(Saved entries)
*** Block opens ***

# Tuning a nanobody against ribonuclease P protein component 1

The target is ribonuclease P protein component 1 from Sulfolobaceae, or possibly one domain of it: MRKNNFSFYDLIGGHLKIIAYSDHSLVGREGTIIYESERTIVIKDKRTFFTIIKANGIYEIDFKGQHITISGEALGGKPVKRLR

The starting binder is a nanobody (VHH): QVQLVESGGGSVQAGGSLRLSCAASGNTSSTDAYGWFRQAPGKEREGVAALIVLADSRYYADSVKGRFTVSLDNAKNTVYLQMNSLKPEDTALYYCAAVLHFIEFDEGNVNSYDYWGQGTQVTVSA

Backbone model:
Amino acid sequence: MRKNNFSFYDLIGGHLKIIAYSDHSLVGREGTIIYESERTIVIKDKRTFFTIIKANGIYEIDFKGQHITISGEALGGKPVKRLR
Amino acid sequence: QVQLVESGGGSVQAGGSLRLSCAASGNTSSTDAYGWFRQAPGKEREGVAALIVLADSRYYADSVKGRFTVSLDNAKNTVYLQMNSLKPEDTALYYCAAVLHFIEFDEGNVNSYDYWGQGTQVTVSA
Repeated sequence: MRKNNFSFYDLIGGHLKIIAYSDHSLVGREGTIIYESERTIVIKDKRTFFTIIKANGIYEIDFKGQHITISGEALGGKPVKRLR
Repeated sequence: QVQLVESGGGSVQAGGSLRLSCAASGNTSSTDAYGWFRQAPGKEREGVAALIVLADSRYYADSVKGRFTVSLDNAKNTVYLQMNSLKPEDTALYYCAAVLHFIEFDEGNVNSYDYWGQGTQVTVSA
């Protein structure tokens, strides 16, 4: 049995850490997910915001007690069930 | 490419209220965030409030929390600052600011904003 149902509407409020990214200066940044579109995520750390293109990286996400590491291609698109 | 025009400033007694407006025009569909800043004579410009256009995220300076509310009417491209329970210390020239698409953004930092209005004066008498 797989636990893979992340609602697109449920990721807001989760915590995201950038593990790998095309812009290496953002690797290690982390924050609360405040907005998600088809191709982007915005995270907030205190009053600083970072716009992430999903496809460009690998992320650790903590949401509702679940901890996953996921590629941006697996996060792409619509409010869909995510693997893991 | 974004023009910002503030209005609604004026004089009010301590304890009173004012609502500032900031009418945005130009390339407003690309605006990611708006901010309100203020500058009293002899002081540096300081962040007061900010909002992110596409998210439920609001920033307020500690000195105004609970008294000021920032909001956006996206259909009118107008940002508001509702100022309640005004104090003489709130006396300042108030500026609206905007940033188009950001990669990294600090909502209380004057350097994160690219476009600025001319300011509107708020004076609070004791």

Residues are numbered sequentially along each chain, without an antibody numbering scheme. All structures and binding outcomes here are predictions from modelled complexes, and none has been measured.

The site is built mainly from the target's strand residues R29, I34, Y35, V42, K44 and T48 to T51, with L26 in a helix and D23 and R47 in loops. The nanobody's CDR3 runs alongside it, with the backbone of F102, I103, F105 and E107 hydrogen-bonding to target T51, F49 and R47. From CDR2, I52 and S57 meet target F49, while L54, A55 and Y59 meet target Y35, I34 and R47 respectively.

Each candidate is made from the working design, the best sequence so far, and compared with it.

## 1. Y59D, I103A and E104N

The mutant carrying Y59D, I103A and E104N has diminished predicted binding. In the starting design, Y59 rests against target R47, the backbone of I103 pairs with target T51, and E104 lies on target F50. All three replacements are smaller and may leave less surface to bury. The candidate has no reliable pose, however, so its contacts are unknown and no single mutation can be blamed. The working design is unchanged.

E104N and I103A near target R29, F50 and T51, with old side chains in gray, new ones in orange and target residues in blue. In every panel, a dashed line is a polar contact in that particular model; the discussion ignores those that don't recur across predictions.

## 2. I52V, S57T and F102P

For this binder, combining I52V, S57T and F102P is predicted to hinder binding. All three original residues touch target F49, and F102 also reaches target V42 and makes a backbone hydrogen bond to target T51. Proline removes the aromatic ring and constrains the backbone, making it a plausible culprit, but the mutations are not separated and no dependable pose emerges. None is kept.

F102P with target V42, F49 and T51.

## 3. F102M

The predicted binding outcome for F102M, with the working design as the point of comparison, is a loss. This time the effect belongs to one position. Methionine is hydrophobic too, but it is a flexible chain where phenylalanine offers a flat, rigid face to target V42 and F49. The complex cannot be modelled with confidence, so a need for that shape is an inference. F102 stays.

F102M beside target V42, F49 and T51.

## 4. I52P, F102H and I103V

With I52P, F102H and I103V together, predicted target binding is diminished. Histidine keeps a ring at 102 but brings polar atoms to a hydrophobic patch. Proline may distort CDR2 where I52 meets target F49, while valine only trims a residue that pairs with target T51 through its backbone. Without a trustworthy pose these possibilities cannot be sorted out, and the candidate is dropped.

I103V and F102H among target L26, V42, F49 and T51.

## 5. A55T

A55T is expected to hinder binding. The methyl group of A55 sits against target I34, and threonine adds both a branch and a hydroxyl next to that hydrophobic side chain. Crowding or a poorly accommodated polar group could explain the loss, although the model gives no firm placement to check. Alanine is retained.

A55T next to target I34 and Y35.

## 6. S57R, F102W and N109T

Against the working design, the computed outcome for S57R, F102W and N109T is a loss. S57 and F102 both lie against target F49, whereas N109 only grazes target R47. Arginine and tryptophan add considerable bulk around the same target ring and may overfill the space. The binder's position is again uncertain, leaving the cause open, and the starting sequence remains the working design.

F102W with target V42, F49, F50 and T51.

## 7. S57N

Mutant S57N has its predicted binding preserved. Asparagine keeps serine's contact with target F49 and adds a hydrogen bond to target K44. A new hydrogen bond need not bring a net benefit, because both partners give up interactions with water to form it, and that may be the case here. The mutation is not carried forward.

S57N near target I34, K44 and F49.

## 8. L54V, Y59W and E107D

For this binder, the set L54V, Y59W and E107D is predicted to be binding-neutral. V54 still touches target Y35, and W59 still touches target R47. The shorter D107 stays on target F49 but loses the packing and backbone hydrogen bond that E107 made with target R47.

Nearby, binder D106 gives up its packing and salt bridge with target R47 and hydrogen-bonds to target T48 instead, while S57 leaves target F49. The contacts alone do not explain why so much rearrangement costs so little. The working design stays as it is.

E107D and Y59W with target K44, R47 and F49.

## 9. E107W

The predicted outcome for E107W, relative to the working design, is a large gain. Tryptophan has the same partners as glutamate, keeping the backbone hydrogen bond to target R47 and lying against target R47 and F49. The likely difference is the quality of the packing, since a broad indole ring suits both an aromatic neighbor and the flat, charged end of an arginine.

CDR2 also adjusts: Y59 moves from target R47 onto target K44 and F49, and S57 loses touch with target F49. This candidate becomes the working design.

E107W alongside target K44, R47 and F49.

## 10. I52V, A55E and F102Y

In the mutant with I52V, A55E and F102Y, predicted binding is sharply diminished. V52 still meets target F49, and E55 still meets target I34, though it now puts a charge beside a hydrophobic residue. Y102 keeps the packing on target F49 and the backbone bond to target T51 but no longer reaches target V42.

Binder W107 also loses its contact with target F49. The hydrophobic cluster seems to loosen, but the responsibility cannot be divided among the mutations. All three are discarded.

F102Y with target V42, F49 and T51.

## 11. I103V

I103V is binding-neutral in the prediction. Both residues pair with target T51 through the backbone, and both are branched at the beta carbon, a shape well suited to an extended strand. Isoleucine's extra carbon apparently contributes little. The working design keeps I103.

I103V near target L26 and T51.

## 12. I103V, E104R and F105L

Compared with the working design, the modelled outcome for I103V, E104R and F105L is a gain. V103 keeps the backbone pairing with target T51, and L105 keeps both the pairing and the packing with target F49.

*** Block closes ***

- Work instruction:
Give the entries again in full, exactly as they were written above.

- Exercise result:
# Tuning a nanobody against ribonuclease P protein component 1

The target is ribonuclease P protein component 1 from Sulfolobaceae, or possibly one domain of it: MRKNNFSFYDLIGGHLKIIAYSDHSLVGREGTIIYESERTIVIKDKRTFFTIIKANGIYEIDFKGQHITISGEALGGKPVKRLR

The starting binder is a nanobody (VHH): QVQLVESGGGSVQAGGSLRLSCAASGNTSSTDAYGWFRQAPGKEREGVAALIVLADSRYYADSVKGRFTVSLDNAKNTVYLQMNSLKPEDTALYYCAAVLHFIEFDEGNVNSYDYWGQGTQVTVSA

Backbone model:
Amino acid sequence: MRKNNFSFYDLIGGHLKIIAYSDHSLVGREGTIIYESERTIVIKDKRTFFTIIKANGIYEIDFKGQHITISGEALGGKPVKRLR
Amino acid sequence: QVQLVESGGGSVQAGGSLRLSCAASGNTSSTDAYGWFRQAPGKEREGVAALIVLADSRYYADSVKGRFTVSLDNAKNTVYLQMNSLKPEDTALYYCAAVLHFIEFDEGNVNSYDYWGQGTQVTVSA
Repeated sequence: MRKNNFSFYDLIGGHLKIIAYSDHSLVGREGTIIYESERTIVIKDKRTFFTIIKANGIYEIDFKGQHITISGEALGGKPVKRLR
Repeated sequence: QVQLVESGGGSVQAGGSLRLSCAASGNTSSTDAYGWFRQAPGKEREGVAALIVLADSRYYADSVKGRFTVSLDNAKNTVYLQMNSLKPEDTALYYCAAVLHFIEFDEGNVNSYDYWGQGTQVTVSA
């Protein structure tokens, strides 16, 4: 049995850490997910915001007690069930 | 490419209220965030409030929390600052600011904003 149902509407409020990214200066940044579109995520750390293109990286996400590491291609698109 | 025009400033007694407006025009569909800043004579410009256009995220300076509310009417491209329970210390020239698409953004930092209005004066008498 797989636990893979992340609602697109449920990721807001989760915590995201950038593990790998095309812009290496953002690797290690982390924050609360405040907005998600088809191709982007915005995270907030205190009053600083970072716009992430999903496809460009690998992320650790903590949401509702679940901890996953996921590629941006697996996060792409619509409010869909995510693997893991 | 974004023009910002503030209005609604004026004089009010301590304890009173004012609502500032900031009418945005130009390339407003690309605006990611708006901010309100203020500058009293002899002081540096300081962040007061900010909002992110596409998210439920609001920033307020500690000195105004609970008294000021920032909001956006996206259909009118107008940002508001509702100022309640005004104090003489709130006396300042108030500026609206905007940033188009950001990669990294600090909502209380004057350097994160690219476009600025001319300011509107708020004076609070004791």

Residues are numbered sequentially along each chain, without an antibody numbering scheme. All structures and binding outcomes here are predictions from modelled complexes, and none has been measured.

The site is built mainly from the target's strand residues R29, I34, Y35, V42, K44 and T48 to T51, with L26 in a helix and D23 and R47 in loops. The nanobody's CDR3 runs alongside it, with the backbone of F102, I103, F105 and E107 hydrogen-bonding to target T51, F49 and R47. From CDR2, I52 and S57 meet target F49, while L54, A55 and Y59 meet target Y35, I34 and R47 respectively.

Each candidate is made from the working design, the best sequence so far, and compared with it.

## 1. Y59D, I103A and E104N

The mutant carrying Y59D, I103A and E104N has diminished predicted binding. In the starting design, Y59 rests against target R47, the backbone of I103 pairs with target T51, and E104 lies on target F50. All three replacements are smaller and may leave less surface to bury. The candidate has no reliable pose, however, so its contacts are unknown and no single mutation can be blamed. The working design is unchanged.

E104N and I103A near target R29, F50 and T51, with old side chains in gray, new ones in orange and target residues in blue. In every panel, a dashed line is a polar contact in that particular model; the discussion ignores those that don't recur across predictions.

## 2. I52V, S57T and F102P

For this binder, combining I52V, S57T and F102P is predicted to hinder binding. All three original residues touch target F49, and F102 also reaches target V42 and makes a backbone hydrogen bond to target T51. Proline removes the aromatic ring and constrains the backbone, making it a plausible culprit, but the mutations are not separated and no dependable pose emerges. None is kept.

F102P with target V42, F49 and T51.

## 3. F102M

The predicted binding outcome for F102M, with the working design as the point of comparison, is a loss. This time the effect belongs to one position. Methionine is hydrophobic too, but it is a flexible chain where phenylalanine offers a flat, rigid face to target V42 and F49. The complex cannot be modelled with confidence, so a need for that shape is an inference. F102 stays.

F102M beside target V42, F49 and T51.

## 4. I52P, F102H and I103V

With I52P, F102H and I103V together, predicted target binding is diminished. Histidine keeps a ring at 102 but brings polar atoms to a hydrophobic patch. Proline may distort CDR2 where I52 meets target F49, while valine only trims a residue that pairs with target T51 through its backbone. Without a trustworthy pose these possibilities cannot be sorted out, and the candidate is dropped.

I103V and F102H among target L26, V42, F49 and T51.

## 5. A55T

A55T is expected to hinder binding. The methyl group of A55 sits against target I34, and threonine adds both a branch and a hydroxyl next to that hydrophobic side chain. Crowding or a poorly accommodated polar group could explain the loss, although the model gives no firm placement to check. Alanine is retained.

A55T next to target I34 and Y35.

## 6. S57R, F102W and N109T

Against the working design, the computed outcome for S57R, F102W and N109T is a loss. S57 and F102 both lie against target F49, whereas N109 only grazes target R47. Arginine and tryptophan add considerable bulk around the same target ring and may overfill the space. The binder's position is again uncertain, leaving the cause open, and the starting sequence remains the working design.

F102W with target V42, F49, F50 and T51.

## 7. S57N

Mutant S57N has its predicted binding preserved. Asparagine keeps serine's contact with target F49 and adds a hydrogen bond to target K44. A new hydrogen bond need not bring a net benefit, because both partners give up interactions with water to form it, and that may be the case here. The mutation is not carried forward.

S57N near target I34, K44 and F49.

## 8. L54V, Y59W and E107D

For this binder, the set L54V, Y59W and E107D is predicted to be binding-neutral. V54 still touches target Y35, and W59 still touches target R47. The shorter D107 stays on target F49 but loses the packing and backbone hydrogen bond that E107 made with target R47.

Nearby, binder D106 gives up its packing and salt bridge with target R47 and hydrogen-bonds to target T48 instead, while S57 leaves target F49. The contacts alone do not explain why so much rearrangement costs so little. The working design stays as it is.

E107D and Y59W with target K44, R47 and F49.

## 9. E107W

The predicted outcome for E107W, relative to the working design, is a large gain. Tryptophan has the same partners as glutamate, keeping the backbone hydrogen bond to target R47 and lying against target R47 and F49. The likely difference is the quality of the packing, since a broad indole ring suits both an aromatic neighbor and the flat, charged end of an arginine.

CDR2 also adjusts: Y59 moves from target R47 onto target K44 and F49, and S57 loses touch with target F49. This candidate becomes the working design.

E107W alongside target K44, R47 and F49.

## 10. I52V, A55E and F102Y

In the mutant with I52V, A55E and F102Y, predicted binding is sharply diminished. V52 still meets target F49, and E55 still meets target I34, though it now puts a charge beside a hydrophobic residue. Y102 keeps the packing on target F49 and the backbone bond to target T51 but no longer reaches target V42.

Binder W107 also loses its contact with target F49. The hydrophobic cluster seems to loosen, but the responsibility cannot be divided among the mutations. All three are discarded.

F102Y with target V42, F49 and T51.

## 11. I103V

I103V is binding-neutral in the prediction. Both residues pair with target T51 through the backbone, and both are branched at the beta carbon, a shape well suited to an extended strand. Isoleucine's extra carbon apparently contributes little. The working design keeps I103.

I103V near target L26 and T51.

## 12. I103V, E104R and F105L

Compared with the working design, the modelled outcome for I103V, E104R and F105L is a gain. V103 keeps the backbone pairing with target T51, and L105 keeps both the pairing and the packing with target F49.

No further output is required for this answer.